* **Information given**
________

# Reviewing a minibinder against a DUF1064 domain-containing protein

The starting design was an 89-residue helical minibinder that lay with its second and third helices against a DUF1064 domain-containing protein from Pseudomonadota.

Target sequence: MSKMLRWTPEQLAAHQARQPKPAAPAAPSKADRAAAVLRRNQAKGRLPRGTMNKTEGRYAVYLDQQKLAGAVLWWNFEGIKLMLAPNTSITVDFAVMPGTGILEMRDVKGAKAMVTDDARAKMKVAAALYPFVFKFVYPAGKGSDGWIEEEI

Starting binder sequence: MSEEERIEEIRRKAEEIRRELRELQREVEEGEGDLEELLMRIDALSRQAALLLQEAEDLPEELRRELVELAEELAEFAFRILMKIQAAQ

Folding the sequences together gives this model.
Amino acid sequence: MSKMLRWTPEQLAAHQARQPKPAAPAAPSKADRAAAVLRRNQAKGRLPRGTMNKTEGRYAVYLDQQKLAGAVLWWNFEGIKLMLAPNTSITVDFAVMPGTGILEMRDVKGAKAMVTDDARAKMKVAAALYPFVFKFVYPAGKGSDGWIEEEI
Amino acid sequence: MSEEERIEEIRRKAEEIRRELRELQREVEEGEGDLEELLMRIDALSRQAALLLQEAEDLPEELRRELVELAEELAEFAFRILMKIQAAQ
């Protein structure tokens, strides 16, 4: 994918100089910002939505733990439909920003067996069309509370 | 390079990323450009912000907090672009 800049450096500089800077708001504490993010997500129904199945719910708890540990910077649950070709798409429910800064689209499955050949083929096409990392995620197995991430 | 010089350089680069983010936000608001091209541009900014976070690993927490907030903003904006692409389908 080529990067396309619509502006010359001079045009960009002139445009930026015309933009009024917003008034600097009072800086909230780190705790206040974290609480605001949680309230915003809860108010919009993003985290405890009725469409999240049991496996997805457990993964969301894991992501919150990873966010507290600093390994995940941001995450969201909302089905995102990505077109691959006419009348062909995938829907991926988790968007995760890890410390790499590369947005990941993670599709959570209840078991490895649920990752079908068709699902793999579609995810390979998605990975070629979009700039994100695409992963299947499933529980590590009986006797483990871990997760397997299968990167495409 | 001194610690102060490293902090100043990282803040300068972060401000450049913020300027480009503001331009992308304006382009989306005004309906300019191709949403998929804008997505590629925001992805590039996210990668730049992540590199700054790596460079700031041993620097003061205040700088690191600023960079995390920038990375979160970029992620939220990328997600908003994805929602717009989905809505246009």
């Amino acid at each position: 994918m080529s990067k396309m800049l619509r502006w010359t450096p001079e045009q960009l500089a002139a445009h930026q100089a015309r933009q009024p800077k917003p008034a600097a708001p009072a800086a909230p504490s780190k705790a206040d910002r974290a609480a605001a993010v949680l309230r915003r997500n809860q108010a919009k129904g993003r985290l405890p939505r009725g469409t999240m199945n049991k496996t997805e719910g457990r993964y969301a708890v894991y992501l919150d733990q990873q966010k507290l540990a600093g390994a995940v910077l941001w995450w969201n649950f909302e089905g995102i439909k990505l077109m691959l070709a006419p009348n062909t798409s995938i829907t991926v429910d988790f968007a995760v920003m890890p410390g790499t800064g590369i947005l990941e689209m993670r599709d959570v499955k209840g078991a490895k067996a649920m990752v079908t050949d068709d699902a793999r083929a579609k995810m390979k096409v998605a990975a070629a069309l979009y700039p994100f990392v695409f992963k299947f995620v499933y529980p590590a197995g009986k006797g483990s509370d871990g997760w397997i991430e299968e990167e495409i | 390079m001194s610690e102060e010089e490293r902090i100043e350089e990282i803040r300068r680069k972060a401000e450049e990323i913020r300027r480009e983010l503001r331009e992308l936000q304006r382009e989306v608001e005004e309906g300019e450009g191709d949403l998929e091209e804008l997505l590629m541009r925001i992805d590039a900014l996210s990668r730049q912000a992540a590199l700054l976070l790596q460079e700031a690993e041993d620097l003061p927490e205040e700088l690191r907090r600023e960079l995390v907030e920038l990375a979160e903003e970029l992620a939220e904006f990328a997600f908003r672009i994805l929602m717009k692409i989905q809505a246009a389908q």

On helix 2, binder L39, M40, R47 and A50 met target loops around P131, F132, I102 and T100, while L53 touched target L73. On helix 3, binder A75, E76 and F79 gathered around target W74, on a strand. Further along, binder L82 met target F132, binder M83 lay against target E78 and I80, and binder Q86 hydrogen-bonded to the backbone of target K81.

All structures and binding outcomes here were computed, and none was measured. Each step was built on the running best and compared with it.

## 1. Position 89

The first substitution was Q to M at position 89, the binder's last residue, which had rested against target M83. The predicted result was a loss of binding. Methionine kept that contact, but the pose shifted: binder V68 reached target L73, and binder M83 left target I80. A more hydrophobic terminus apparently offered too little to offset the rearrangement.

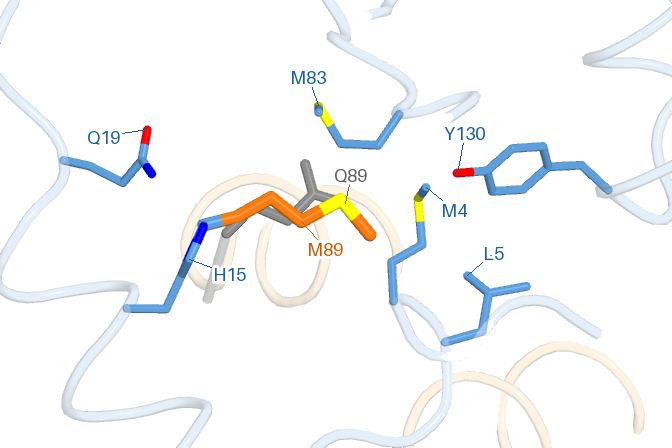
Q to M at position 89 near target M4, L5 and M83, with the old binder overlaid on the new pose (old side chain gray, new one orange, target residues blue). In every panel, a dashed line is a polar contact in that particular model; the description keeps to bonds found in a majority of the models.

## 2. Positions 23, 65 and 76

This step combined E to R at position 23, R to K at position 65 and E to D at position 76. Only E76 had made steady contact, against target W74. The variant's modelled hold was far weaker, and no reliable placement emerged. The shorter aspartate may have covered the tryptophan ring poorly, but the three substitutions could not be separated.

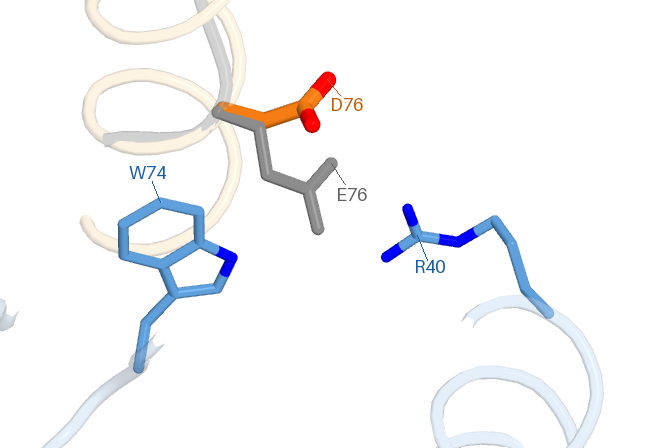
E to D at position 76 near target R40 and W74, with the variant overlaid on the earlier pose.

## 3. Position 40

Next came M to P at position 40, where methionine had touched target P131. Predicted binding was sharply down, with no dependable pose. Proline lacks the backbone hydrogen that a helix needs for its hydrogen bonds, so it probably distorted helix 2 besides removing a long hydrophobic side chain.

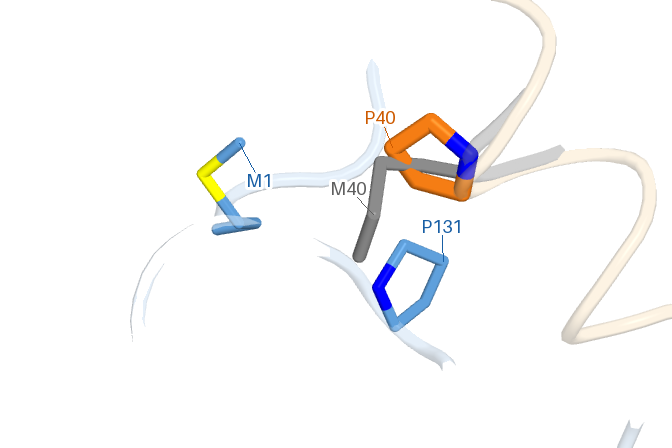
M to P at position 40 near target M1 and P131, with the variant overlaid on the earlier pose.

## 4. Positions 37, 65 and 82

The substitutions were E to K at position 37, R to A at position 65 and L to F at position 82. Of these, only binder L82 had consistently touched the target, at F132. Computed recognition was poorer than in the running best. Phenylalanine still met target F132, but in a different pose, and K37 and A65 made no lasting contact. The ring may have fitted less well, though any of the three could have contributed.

________

* **Exercise directions**
Report every line in the data that holds "earlier", copying each one.

* **Response area**
E to D at position 76 near target R40 and W74, with the variant overlaid on the earlier pose.
M to P at position 40 near target M1 and P131, with the variant overlaid on the earlier pose.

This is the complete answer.